# RECORD SET
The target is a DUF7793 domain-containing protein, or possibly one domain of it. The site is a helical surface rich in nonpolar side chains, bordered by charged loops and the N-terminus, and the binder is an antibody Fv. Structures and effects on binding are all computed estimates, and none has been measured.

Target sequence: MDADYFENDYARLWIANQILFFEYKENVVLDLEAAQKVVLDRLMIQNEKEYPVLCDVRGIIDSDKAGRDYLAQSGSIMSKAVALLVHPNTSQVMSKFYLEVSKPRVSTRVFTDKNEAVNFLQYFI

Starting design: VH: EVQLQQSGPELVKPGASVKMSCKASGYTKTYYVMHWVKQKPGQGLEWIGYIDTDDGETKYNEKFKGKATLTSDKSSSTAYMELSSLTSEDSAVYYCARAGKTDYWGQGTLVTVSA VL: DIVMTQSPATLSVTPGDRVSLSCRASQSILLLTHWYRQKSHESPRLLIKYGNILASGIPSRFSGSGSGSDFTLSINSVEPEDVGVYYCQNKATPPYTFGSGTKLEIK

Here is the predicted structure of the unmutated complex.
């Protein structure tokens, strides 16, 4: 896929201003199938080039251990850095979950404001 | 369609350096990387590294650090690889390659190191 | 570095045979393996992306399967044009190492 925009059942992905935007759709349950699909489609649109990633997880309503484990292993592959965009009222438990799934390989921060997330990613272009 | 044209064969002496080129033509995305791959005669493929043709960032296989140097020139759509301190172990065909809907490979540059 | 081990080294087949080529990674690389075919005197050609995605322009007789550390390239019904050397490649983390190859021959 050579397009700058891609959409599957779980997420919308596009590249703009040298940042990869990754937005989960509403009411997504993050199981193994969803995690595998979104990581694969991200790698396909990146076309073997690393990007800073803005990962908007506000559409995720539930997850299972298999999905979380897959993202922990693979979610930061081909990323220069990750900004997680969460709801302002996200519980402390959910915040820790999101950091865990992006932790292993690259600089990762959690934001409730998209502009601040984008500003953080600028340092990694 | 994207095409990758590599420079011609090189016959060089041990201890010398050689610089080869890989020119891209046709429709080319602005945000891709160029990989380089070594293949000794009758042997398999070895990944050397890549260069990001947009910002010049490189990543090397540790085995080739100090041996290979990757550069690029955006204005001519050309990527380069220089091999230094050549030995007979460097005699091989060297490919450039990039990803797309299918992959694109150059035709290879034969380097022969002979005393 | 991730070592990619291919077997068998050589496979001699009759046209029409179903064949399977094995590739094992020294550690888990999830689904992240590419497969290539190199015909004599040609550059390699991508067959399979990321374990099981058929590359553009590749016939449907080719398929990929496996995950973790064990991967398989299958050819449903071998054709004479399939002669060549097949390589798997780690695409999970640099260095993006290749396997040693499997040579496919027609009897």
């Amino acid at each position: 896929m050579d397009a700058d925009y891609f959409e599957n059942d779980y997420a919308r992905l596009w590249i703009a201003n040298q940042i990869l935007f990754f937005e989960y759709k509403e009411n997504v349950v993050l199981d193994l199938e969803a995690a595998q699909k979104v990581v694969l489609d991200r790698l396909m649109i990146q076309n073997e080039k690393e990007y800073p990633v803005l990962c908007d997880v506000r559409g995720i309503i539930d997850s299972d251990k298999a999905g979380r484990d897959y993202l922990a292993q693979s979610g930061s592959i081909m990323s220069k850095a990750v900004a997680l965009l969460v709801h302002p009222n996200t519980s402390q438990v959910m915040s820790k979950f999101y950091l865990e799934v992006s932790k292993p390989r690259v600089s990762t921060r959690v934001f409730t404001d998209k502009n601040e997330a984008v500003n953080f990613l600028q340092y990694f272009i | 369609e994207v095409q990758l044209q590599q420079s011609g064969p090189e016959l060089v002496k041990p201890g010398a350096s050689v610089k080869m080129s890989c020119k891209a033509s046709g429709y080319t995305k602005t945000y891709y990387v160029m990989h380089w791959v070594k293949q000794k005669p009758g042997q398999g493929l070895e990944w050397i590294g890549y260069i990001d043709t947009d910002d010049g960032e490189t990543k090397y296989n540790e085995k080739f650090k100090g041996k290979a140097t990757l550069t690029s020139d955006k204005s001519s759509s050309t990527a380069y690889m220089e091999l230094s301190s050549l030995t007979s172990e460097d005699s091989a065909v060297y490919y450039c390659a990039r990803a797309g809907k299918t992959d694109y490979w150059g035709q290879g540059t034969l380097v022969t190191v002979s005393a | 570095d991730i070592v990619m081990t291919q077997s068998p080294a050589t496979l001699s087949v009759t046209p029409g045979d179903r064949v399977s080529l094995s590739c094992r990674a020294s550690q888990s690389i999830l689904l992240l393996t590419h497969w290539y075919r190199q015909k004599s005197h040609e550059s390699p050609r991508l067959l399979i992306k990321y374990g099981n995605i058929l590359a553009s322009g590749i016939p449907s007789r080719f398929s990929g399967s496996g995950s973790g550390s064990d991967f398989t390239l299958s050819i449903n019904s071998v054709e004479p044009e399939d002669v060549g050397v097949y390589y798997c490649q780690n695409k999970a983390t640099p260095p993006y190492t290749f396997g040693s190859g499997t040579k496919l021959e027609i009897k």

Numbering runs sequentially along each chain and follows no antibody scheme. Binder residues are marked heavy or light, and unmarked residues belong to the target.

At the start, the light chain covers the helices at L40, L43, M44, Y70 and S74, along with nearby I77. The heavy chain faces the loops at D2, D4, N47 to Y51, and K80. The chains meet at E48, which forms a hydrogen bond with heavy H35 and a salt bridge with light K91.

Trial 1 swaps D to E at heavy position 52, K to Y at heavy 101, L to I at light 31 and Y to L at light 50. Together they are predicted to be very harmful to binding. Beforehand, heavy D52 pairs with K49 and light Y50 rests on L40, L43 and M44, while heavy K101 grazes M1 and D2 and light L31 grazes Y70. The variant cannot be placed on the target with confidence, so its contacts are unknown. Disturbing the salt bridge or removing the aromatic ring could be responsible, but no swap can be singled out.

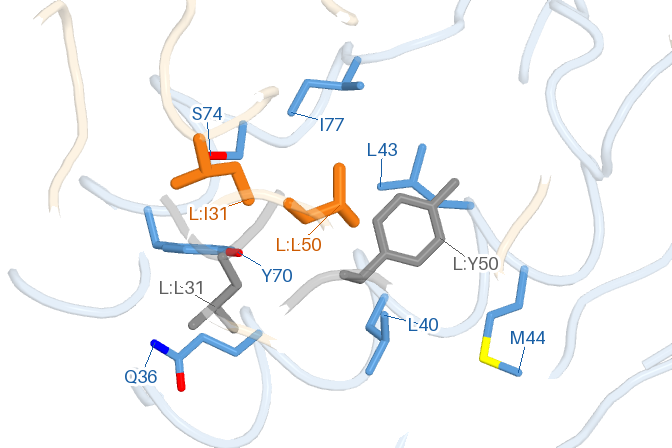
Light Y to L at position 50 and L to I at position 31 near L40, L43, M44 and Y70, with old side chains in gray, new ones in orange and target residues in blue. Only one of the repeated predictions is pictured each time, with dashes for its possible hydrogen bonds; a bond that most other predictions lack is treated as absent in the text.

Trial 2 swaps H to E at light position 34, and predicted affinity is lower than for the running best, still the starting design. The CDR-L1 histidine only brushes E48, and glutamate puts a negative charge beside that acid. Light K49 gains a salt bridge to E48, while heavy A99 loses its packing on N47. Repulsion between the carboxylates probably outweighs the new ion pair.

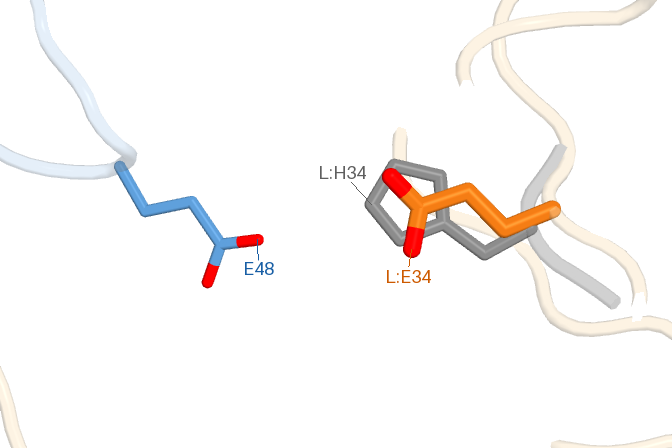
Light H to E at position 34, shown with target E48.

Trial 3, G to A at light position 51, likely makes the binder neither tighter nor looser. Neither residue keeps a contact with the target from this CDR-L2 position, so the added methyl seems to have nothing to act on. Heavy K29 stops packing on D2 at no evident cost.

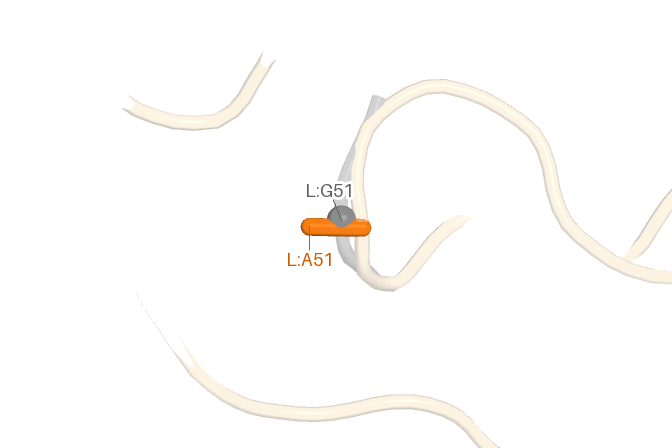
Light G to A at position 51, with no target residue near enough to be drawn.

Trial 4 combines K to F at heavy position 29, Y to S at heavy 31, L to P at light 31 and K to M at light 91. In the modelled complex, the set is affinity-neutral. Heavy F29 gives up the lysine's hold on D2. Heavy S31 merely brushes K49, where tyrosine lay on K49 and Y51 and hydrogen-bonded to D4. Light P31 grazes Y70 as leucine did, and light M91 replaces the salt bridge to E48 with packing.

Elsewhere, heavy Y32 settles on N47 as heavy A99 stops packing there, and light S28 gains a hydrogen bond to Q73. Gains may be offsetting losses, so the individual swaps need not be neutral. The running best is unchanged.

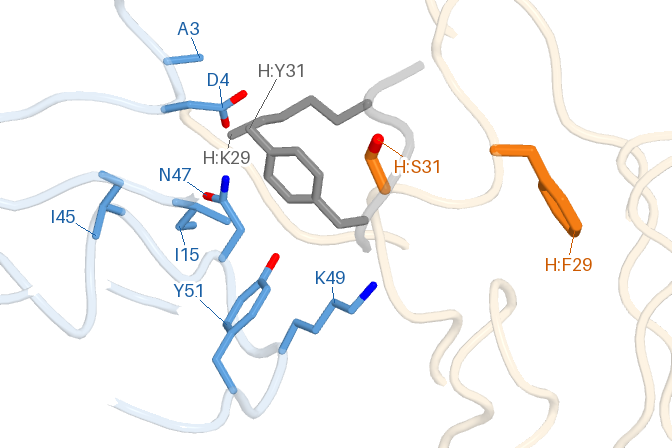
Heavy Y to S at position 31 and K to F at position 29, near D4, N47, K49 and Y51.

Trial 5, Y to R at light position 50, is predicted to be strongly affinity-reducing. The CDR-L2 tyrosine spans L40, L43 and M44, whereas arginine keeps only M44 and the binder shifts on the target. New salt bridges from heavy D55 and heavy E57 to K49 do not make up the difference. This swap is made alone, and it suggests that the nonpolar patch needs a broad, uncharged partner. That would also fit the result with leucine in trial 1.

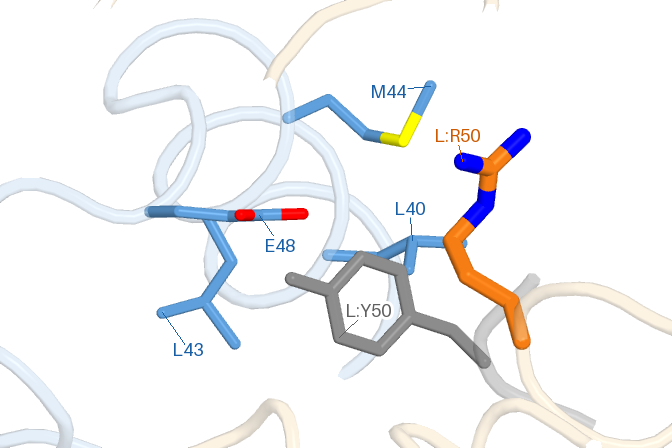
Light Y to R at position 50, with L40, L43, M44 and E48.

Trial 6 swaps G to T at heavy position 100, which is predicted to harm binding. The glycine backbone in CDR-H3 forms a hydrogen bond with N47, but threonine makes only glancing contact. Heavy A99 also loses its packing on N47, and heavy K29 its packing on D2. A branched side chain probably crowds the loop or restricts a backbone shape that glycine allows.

# WHAT THIS TASK INVOLVES
The reply must consist solely of the lines from the one containing "Light Y to R" through the last line of the data, reproduced exactly.

# EXERCISE SOLUTION
Light Y to R at position 50, with L40, L43, M44 and E48.

Trial 6 swaps G to T at heavy position 100, which is predicted to harm binding. The glycine backbone in CDR-H3 forms a hydrogen bond with N47, but threonine makes only glancing contact. Heavy A99 also loses its packing on N47, and heavy K29 its packing on D2. A branched side chain probably crowds the loop or restricts a backbone shape that glycine allows.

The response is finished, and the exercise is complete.